# WHAT NEEDS TO BE DONE
Start at the line below containing "Interviewer: Phe18, on" and stop at the line containing "Interviewer: Does Phe18His+Leu29Lys+Glu88Gln". Repeat every line of that stretch exactly, and nothing outside it.

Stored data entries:
***

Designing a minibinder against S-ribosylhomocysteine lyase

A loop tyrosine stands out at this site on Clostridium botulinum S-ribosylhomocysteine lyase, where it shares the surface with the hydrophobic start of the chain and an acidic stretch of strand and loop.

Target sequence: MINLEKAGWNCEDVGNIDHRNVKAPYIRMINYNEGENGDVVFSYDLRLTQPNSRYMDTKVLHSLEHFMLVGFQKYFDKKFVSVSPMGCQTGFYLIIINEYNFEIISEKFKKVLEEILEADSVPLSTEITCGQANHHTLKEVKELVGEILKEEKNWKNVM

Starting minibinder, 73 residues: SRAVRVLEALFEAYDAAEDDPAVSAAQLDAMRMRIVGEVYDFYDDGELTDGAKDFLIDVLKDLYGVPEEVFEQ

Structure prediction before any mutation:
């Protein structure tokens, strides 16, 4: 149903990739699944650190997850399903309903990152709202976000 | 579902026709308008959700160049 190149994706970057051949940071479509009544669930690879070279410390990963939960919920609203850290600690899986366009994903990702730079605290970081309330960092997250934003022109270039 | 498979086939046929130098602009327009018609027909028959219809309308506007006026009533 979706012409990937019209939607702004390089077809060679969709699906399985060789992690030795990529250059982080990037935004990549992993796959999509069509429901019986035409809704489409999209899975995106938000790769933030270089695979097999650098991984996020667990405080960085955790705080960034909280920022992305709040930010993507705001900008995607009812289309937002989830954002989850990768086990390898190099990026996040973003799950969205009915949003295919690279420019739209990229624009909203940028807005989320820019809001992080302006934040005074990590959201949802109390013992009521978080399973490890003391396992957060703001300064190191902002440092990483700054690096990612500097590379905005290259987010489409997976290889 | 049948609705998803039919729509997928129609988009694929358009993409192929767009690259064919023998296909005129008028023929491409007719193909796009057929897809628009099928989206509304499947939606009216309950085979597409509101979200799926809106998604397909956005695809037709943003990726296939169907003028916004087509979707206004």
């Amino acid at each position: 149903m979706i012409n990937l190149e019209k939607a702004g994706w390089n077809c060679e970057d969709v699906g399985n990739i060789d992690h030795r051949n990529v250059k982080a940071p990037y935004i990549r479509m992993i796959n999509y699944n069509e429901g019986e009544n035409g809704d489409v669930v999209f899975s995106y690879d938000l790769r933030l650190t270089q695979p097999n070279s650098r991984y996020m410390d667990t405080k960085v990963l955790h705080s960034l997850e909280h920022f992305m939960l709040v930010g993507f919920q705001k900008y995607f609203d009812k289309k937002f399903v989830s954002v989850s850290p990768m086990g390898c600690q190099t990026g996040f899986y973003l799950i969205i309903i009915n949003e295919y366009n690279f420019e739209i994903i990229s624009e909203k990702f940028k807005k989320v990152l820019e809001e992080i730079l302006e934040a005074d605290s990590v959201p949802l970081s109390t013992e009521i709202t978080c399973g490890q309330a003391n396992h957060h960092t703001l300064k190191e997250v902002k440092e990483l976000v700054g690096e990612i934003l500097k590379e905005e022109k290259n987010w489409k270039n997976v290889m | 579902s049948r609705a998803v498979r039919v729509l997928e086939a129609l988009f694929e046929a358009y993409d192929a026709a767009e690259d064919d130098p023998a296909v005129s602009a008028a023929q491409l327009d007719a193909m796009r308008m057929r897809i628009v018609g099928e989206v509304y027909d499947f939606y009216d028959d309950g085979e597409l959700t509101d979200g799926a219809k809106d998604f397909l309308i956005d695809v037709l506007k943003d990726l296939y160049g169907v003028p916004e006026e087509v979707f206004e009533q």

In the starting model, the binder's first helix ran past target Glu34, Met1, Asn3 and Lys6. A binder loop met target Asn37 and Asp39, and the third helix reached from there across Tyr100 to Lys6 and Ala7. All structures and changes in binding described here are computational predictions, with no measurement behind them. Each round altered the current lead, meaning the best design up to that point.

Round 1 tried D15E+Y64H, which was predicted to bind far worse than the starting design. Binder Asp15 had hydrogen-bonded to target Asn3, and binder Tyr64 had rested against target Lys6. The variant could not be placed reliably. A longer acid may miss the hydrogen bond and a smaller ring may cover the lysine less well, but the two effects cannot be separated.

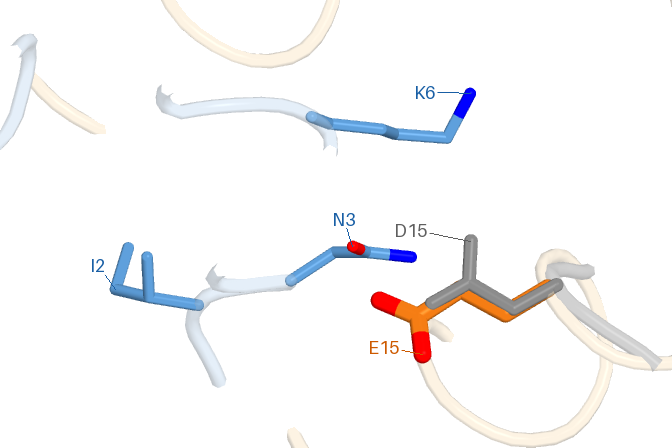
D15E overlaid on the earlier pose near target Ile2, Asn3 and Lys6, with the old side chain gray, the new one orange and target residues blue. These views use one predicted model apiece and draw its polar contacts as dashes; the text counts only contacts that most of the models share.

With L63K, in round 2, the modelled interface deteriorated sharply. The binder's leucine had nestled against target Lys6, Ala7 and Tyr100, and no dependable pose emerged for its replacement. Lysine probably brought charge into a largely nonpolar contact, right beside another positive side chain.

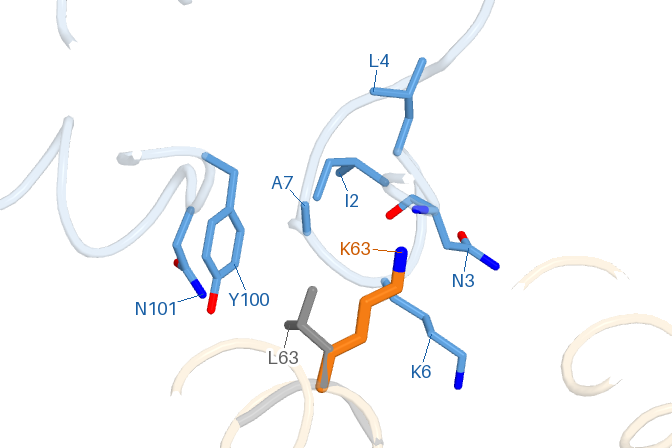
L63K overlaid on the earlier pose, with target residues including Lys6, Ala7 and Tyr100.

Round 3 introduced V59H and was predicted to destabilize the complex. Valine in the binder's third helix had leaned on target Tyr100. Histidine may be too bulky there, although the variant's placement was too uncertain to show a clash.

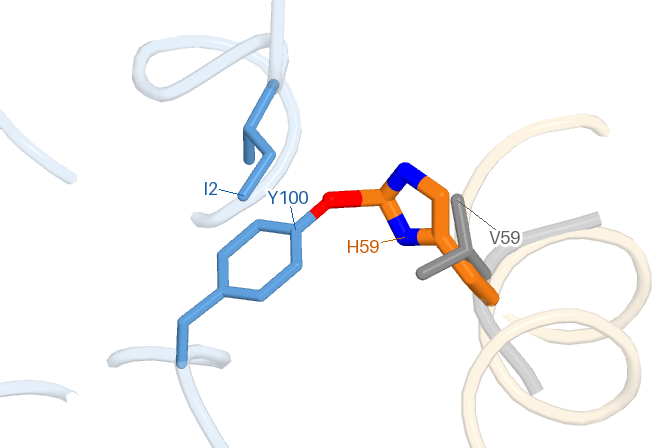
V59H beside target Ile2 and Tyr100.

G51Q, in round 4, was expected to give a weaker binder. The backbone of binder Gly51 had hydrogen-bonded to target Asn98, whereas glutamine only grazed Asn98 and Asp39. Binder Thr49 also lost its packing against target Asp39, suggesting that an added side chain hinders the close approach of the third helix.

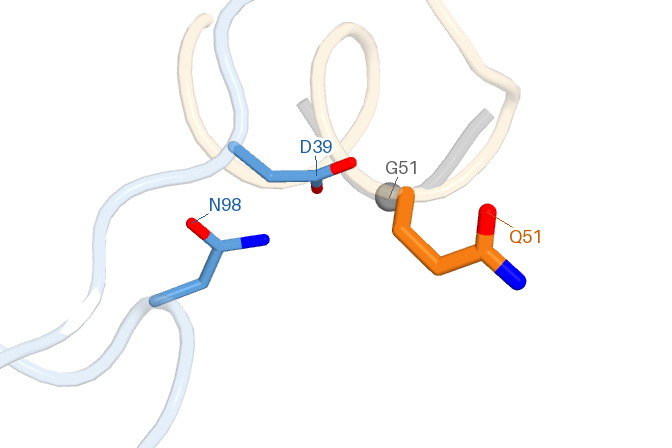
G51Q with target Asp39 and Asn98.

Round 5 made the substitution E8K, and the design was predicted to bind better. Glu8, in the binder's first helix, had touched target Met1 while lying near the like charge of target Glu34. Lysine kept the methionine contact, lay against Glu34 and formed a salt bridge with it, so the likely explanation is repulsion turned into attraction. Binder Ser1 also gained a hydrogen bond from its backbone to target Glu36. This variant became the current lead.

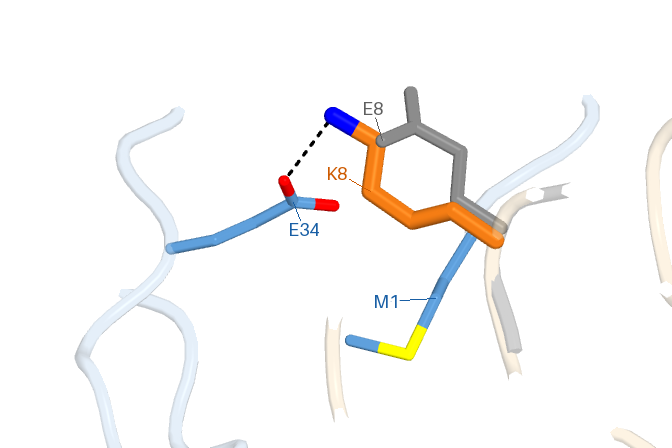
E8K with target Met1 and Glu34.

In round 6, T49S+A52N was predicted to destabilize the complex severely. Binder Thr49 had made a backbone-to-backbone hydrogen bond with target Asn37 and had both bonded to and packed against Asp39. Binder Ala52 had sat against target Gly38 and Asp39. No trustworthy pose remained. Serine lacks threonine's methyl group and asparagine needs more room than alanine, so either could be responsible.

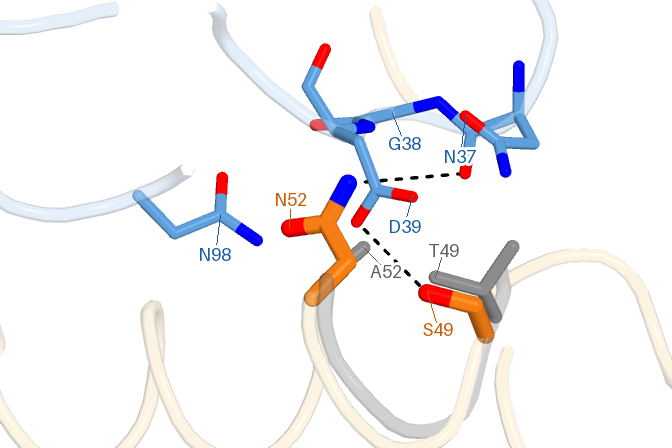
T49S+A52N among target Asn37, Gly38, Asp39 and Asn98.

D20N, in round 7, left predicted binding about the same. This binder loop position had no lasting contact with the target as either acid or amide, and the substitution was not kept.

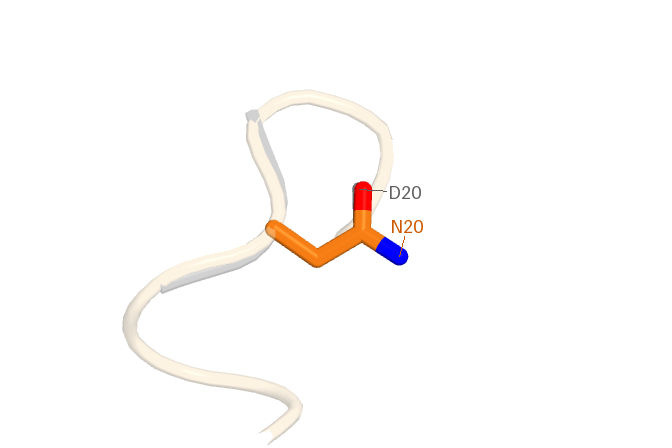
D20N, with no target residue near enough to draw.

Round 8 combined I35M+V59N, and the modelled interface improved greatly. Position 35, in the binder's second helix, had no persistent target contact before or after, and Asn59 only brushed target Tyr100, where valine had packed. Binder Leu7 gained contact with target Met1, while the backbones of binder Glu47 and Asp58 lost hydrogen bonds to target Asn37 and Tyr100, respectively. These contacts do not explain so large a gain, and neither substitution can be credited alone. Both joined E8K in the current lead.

***

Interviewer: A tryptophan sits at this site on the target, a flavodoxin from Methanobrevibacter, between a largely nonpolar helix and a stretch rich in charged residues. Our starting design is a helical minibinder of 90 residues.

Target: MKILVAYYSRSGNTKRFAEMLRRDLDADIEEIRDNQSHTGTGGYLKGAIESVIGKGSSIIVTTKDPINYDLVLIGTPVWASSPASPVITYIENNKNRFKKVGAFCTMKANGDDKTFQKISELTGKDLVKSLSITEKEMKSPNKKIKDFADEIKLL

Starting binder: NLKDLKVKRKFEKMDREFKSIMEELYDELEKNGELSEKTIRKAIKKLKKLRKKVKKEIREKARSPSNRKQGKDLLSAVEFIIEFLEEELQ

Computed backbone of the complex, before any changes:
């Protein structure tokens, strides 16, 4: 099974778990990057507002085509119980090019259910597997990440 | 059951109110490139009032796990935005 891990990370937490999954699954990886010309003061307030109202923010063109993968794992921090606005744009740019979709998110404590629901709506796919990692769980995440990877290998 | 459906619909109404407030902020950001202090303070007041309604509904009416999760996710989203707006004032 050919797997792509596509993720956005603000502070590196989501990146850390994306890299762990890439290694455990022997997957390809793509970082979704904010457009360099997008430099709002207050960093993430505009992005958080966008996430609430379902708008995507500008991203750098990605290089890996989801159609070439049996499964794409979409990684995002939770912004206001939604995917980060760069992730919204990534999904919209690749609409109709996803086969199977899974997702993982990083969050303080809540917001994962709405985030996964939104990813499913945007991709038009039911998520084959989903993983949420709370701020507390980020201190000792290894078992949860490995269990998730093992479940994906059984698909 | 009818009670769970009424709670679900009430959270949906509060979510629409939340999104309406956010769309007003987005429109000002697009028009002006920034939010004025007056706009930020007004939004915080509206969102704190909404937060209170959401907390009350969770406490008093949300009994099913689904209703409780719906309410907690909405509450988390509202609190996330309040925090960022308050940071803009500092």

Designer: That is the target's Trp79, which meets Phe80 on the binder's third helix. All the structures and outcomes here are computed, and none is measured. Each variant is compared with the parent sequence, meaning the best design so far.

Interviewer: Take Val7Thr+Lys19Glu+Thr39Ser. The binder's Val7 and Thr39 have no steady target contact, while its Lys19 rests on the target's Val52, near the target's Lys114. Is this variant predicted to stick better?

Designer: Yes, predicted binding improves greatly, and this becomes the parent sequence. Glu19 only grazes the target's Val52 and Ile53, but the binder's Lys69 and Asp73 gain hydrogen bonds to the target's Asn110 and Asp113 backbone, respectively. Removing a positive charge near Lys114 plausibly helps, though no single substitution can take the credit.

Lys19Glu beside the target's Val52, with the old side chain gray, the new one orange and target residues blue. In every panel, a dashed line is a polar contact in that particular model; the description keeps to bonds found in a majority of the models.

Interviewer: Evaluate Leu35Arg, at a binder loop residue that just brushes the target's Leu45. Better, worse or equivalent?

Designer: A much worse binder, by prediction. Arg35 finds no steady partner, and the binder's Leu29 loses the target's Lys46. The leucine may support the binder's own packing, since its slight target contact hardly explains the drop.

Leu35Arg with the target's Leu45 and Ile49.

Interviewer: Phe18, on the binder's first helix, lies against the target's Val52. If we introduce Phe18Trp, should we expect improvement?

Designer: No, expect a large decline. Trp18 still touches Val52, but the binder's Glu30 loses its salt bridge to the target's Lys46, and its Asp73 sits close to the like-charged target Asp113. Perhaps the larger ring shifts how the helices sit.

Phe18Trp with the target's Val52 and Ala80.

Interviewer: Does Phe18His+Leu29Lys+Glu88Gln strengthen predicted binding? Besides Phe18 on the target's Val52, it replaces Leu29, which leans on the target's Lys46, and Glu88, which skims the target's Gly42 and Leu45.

***

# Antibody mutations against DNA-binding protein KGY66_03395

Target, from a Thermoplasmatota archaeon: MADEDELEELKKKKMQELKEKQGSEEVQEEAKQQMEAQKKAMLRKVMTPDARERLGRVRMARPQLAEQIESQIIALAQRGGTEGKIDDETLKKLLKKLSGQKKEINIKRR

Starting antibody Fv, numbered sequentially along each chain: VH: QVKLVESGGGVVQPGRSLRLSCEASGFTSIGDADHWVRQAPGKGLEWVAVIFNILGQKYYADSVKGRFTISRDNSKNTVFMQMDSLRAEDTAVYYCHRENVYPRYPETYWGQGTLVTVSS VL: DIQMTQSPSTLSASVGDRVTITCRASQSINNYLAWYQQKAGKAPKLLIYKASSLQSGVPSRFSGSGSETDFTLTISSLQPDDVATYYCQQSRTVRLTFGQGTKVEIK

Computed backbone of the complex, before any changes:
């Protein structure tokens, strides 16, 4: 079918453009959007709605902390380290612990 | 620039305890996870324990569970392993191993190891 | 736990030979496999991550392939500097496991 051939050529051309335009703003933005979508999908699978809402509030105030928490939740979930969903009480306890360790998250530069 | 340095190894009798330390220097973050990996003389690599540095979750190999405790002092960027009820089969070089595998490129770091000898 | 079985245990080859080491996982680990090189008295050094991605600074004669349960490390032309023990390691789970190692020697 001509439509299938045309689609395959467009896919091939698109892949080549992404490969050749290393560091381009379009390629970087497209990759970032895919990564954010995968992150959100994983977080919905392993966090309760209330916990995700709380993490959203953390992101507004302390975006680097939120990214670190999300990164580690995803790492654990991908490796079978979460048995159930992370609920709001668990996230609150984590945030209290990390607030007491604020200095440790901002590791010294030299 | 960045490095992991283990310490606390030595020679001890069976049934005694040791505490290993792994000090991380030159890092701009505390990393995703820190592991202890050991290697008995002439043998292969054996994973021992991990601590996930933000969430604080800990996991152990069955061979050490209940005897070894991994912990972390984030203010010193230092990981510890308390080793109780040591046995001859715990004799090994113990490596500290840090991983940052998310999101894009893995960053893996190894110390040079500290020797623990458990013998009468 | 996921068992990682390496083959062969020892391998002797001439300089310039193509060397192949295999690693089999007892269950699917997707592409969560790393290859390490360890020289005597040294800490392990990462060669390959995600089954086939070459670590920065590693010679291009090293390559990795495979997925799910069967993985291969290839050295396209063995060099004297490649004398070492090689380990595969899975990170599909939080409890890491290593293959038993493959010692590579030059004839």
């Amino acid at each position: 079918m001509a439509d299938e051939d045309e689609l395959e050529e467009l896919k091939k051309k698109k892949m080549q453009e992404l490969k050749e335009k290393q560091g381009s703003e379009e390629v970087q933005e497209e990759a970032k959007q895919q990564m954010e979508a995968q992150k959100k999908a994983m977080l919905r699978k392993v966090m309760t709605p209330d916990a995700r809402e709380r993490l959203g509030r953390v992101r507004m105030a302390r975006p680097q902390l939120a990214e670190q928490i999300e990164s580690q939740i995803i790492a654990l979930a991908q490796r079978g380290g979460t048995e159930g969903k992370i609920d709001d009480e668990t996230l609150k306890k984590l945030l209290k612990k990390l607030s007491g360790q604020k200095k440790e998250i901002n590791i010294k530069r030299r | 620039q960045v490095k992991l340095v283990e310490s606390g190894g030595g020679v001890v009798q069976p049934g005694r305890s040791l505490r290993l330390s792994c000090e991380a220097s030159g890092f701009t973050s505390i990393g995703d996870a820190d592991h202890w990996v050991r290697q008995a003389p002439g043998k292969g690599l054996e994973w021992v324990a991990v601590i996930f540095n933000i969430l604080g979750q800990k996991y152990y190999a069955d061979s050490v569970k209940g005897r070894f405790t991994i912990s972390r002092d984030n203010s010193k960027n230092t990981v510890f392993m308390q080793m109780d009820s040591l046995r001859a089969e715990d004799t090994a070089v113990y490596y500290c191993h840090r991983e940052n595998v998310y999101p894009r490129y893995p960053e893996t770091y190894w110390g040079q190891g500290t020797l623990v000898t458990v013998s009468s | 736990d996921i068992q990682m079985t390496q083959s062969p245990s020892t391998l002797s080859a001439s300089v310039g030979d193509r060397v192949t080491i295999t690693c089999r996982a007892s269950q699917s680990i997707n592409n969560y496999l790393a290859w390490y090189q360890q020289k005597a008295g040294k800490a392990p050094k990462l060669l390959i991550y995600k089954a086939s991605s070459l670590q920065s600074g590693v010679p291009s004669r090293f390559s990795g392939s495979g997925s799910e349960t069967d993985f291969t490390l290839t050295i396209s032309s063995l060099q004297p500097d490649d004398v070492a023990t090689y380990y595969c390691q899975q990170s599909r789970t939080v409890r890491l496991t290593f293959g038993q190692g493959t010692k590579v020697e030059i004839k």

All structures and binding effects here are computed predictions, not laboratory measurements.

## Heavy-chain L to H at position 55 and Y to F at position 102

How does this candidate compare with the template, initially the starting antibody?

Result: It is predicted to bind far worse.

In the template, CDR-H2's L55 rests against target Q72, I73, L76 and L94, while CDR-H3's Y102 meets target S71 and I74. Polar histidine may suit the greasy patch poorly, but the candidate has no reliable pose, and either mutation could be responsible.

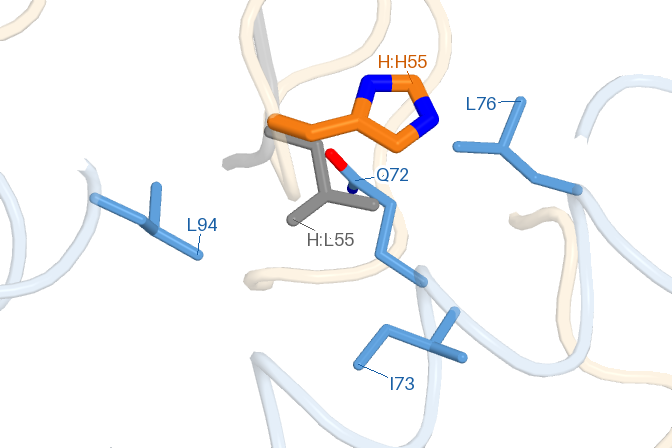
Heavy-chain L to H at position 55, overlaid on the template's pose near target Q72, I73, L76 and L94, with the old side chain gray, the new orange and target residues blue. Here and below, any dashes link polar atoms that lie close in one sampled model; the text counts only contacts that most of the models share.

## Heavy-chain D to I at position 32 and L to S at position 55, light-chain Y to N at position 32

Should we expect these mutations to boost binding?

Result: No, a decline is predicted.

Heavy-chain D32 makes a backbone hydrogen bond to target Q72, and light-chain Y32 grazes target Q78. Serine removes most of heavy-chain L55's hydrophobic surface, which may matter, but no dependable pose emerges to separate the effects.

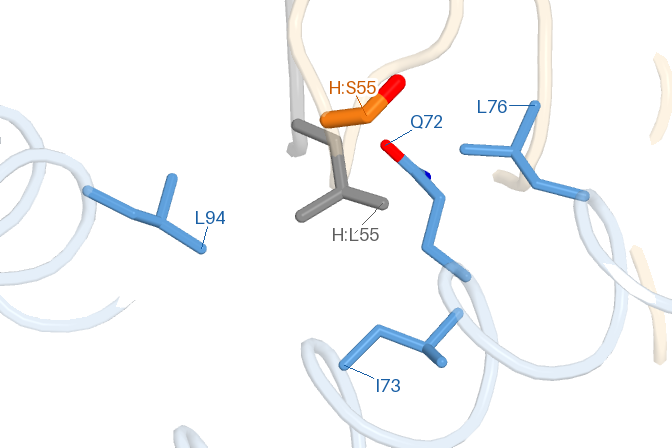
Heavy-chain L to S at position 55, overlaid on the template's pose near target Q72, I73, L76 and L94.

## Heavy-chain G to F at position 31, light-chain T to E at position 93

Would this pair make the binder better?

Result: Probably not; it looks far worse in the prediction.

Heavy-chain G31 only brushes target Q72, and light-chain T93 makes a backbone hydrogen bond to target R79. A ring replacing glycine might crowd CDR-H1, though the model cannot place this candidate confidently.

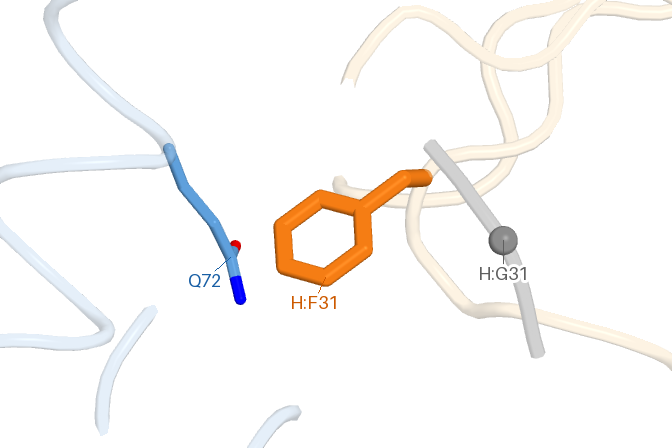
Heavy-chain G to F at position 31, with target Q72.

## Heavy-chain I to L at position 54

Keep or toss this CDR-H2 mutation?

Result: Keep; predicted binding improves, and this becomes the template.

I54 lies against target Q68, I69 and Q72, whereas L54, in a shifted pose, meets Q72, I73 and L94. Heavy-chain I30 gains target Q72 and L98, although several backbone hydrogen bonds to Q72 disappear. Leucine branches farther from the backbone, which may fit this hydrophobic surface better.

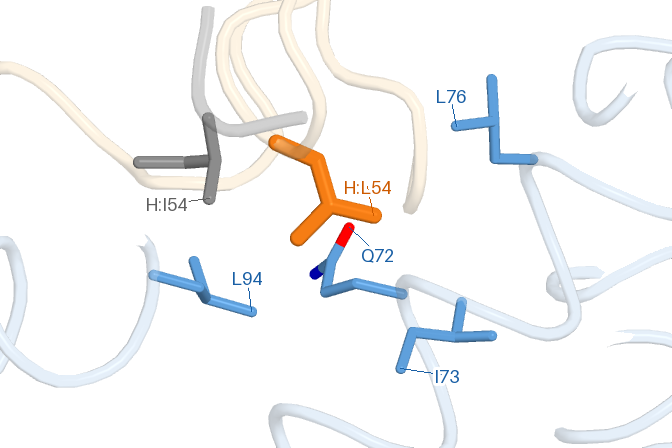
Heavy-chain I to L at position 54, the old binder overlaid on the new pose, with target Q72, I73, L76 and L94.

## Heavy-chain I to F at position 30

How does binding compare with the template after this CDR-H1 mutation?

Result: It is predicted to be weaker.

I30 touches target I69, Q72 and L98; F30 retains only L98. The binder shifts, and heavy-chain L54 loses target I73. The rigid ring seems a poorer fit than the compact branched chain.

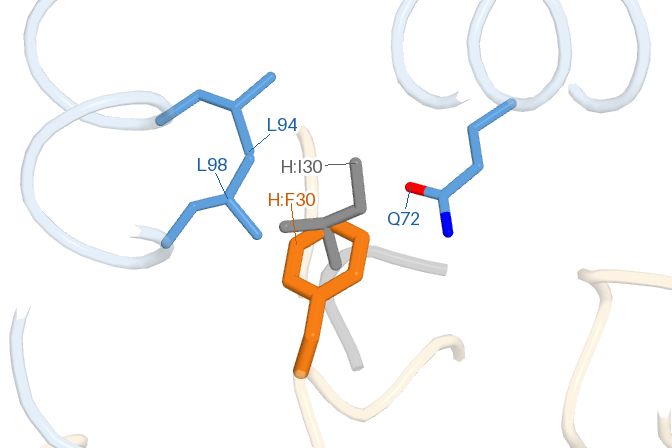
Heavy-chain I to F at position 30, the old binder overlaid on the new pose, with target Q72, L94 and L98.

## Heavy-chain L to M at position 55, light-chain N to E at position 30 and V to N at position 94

***

# YOUR RESPONSE
Interviewer: Phe18, on the binder's first helix, lies against the target's Val52. If we introduce Phe18Trp, should we expect improvement?

Designer: No, expect a large decline. Trp18 still touches Val52, but the binder's Glu30 loses its salt bridge to the target's Lys46, and its Asp73 sits close to the like-charged target Asp113. Perhaps the larger ring shifts how the helices sit.

Phe18Trp with the target's Val52 and Ala80.

Interviewer: Does Phe18His+Leu29Lys+Glu88Gln strengthen predicted binding? Besides Phe18 on the target's Val52, it replaces Leu29, which leans on the target's Lys46, and Glu88, which skims the target's Gly42 and Leu45.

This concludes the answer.